夜,是另一种形式的囚笼。没有了“安全屋”墙壁里那些幽绿字符和诡异声响的惊扰,也没有了图书馆古籍区尘埃与昏光下惊心动魄的偶遇,这间老旧公寓的卧室,只剩下纯粹而沉闷的寂静,和窗外偶尔掠过的、模糊的城市夜声。叶挽秋躺在坚硬的单人床上,薄被覆盖至下巴,眼睛在黑暗中睁得很大,望着天花板那片被窗外微光勾勒出的、模糊的方形光晕。
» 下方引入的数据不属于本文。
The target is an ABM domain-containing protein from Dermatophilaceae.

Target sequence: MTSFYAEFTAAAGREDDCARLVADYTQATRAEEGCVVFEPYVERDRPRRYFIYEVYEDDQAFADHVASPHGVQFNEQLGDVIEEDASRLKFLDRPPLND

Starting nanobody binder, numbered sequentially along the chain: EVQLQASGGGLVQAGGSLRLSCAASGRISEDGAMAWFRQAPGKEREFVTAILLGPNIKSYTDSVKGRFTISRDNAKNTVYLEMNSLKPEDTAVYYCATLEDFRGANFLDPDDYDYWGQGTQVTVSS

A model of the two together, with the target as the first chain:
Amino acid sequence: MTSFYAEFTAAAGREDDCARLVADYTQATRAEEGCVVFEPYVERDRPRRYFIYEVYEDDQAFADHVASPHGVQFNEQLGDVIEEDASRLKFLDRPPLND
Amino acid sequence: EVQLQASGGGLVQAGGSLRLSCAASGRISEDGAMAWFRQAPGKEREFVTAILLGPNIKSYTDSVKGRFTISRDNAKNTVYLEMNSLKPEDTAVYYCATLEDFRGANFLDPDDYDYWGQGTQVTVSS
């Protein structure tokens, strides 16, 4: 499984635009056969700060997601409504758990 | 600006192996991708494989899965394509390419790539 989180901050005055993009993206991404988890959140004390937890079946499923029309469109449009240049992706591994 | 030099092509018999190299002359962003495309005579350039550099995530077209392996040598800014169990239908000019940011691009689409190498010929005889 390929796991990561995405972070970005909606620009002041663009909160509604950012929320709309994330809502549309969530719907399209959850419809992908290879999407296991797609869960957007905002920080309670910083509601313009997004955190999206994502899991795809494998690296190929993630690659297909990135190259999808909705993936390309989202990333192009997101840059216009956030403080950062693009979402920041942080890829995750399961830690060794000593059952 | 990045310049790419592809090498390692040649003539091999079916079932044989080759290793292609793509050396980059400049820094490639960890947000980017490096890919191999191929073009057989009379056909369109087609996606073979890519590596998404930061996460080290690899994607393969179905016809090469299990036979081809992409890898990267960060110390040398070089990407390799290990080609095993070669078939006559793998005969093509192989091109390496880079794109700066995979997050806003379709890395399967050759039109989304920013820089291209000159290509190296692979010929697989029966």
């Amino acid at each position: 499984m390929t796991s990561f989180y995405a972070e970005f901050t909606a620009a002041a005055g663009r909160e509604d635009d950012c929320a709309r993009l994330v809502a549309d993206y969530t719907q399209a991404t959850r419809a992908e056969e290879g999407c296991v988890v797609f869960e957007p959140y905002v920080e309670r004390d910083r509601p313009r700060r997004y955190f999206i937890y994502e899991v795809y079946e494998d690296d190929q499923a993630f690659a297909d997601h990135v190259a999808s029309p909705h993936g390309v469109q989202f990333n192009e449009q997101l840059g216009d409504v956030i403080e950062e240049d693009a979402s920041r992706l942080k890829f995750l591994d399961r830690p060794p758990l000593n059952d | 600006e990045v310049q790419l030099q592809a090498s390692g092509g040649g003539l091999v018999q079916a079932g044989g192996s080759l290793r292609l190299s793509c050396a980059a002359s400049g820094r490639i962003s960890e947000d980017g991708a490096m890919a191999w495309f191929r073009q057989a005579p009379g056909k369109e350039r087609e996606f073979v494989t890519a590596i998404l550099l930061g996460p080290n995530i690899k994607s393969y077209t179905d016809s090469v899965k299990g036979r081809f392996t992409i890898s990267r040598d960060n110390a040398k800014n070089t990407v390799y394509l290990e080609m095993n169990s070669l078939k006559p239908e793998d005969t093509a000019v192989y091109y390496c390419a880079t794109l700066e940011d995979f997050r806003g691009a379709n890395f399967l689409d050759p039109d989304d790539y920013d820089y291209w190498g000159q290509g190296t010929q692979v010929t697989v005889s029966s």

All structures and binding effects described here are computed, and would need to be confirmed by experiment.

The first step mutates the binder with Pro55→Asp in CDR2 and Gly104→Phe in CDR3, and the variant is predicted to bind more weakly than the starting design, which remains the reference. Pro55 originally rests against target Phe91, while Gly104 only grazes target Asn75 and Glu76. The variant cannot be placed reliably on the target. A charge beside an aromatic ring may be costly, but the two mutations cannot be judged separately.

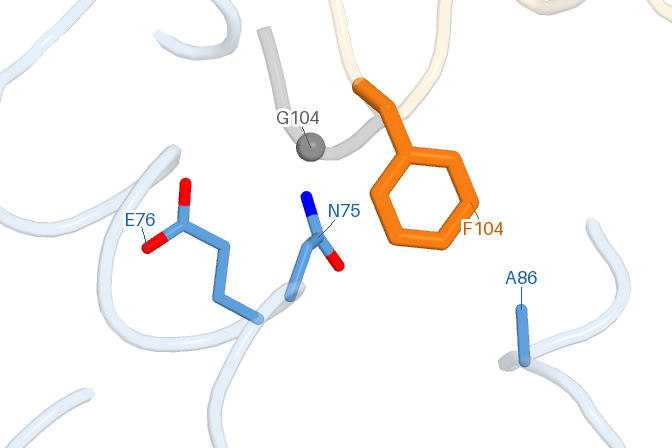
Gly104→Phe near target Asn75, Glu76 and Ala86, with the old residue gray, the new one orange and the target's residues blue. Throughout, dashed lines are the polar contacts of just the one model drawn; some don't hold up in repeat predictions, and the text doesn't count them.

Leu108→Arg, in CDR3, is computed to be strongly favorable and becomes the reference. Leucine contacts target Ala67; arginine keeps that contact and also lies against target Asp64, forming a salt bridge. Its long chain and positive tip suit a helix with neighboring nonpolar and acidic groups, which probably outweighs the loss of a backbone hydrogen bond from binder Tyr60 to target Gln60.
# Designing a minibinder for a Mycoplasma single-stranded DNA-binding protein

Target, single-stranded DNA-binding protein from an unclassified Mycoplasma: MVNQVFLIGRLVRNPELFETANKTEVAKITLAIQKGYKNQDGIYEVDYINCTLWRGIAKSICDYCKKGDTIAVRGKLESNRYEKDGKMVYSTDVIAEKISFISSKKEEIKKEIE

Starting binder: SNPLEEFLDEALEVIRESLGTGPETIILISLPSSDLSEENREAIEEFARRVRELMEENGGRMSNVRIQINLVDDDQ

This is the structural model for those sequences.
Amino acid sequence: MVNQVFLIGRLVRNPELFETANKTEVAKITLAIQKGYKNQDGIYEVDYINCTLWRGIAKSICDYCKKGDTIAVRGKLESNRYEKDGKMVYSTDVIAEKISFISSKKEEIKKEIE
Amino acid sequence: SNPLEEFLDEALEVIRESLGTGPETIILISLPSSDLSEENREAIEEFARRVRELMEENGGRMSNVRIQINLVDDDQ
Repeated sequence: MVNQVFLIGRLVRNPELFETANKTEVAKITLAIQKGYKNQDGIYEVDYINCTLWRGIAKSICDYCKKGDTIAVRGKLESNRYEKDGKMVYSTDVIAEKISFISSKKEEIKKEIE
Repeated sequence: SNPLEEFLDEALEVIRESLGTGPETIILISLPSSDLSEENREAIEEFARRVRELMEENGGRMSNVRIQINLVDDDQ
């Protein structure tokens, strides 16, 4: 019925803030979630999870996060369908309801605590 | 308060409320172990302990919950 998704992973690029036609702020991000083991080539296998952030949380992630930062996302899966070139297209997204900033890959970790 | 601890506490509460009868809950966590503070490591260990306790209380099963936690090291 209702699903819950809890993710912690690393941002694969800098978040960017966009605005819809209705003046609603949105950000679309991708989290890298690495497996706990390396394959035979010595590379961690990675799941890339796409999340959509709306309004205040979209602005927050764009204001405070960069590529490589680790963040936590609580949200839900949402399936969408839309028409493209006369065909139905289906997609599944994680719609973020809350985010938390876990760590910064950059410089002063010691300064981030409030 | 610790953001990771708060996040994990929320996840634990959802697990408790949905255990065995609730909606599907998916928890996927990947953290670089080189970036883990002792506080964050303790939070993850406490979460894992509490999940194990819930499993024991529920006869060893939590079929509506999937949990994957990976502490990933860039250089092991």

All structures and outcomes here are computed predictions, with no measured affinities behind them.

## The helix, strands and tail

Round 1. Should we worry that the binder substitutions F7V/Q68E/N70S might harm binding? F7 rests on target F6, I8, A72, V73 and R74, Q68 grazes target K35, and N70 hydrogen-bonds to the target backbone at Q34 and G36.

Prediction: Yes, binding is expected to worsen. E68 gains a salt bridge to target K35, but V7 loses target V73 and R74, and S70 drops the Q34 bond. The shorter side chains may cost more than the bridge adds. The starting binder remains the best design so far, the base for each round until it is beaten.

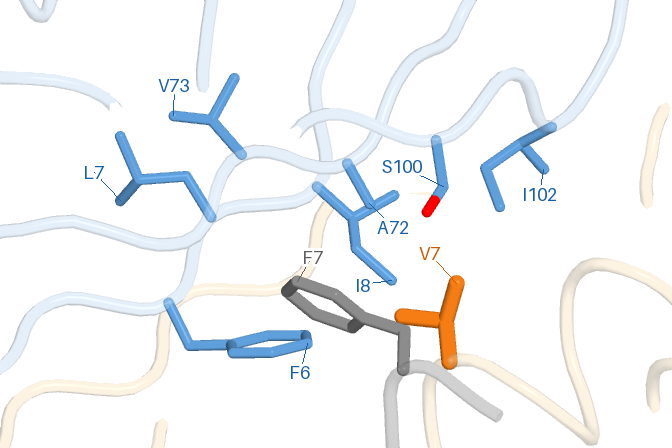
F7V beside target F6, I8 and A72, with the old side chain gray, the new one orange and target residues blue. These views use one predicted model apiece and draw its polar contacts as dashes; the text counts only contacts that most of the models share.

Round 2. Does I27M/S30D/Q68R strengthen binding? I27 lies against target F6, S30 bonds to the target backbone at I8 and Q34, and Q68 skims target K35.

身体疲惫到了极点,每一寸肌肉都像灌了铅,左腿伤处的隐痛(虽然已经好了大半)在深夜里似乎也变得清晰起来。但大脑却异常亢奋,像一台过载的机器,无法停止运转。白日里的一幕幕,如同被按下了慢放键,在眼前反复回放——
林见深在书架尽头惊鸿一瞥的背影;擦肩而过时,他冰冷平静的侧脸,额角的伤痕,眼下浓重的青影,以及那短暂交汇的目光中,一丝难以捕捉的、被极力压抑的涟漪;他停留在她抽出笔记的书架前,那片刻无声的审视;还有此刻,紧贴着她胸口皮肤、藏在睡衣内袋里的,那片薄如蝉翼、写着诡异暗语的朱砂绢帛。
“巽下断,坤上连。子午线,兑西偏。”
这四句话,像四枚烧红的铜钱,烙在她的意识里。她反复默念,试图理解,却毫无头绪。八卦方位,子午线,西偏……听起来像是某种方位指示,但具体指向哪里?是云城某个具体地点?还是某个更大范围的地理坐标?和“城西林氏”有关?和那片记载中提到的、被藏起的“赤铜小钥”有关?甚至……和爷爷林正南留下的、那笔“失踪的款项”有关?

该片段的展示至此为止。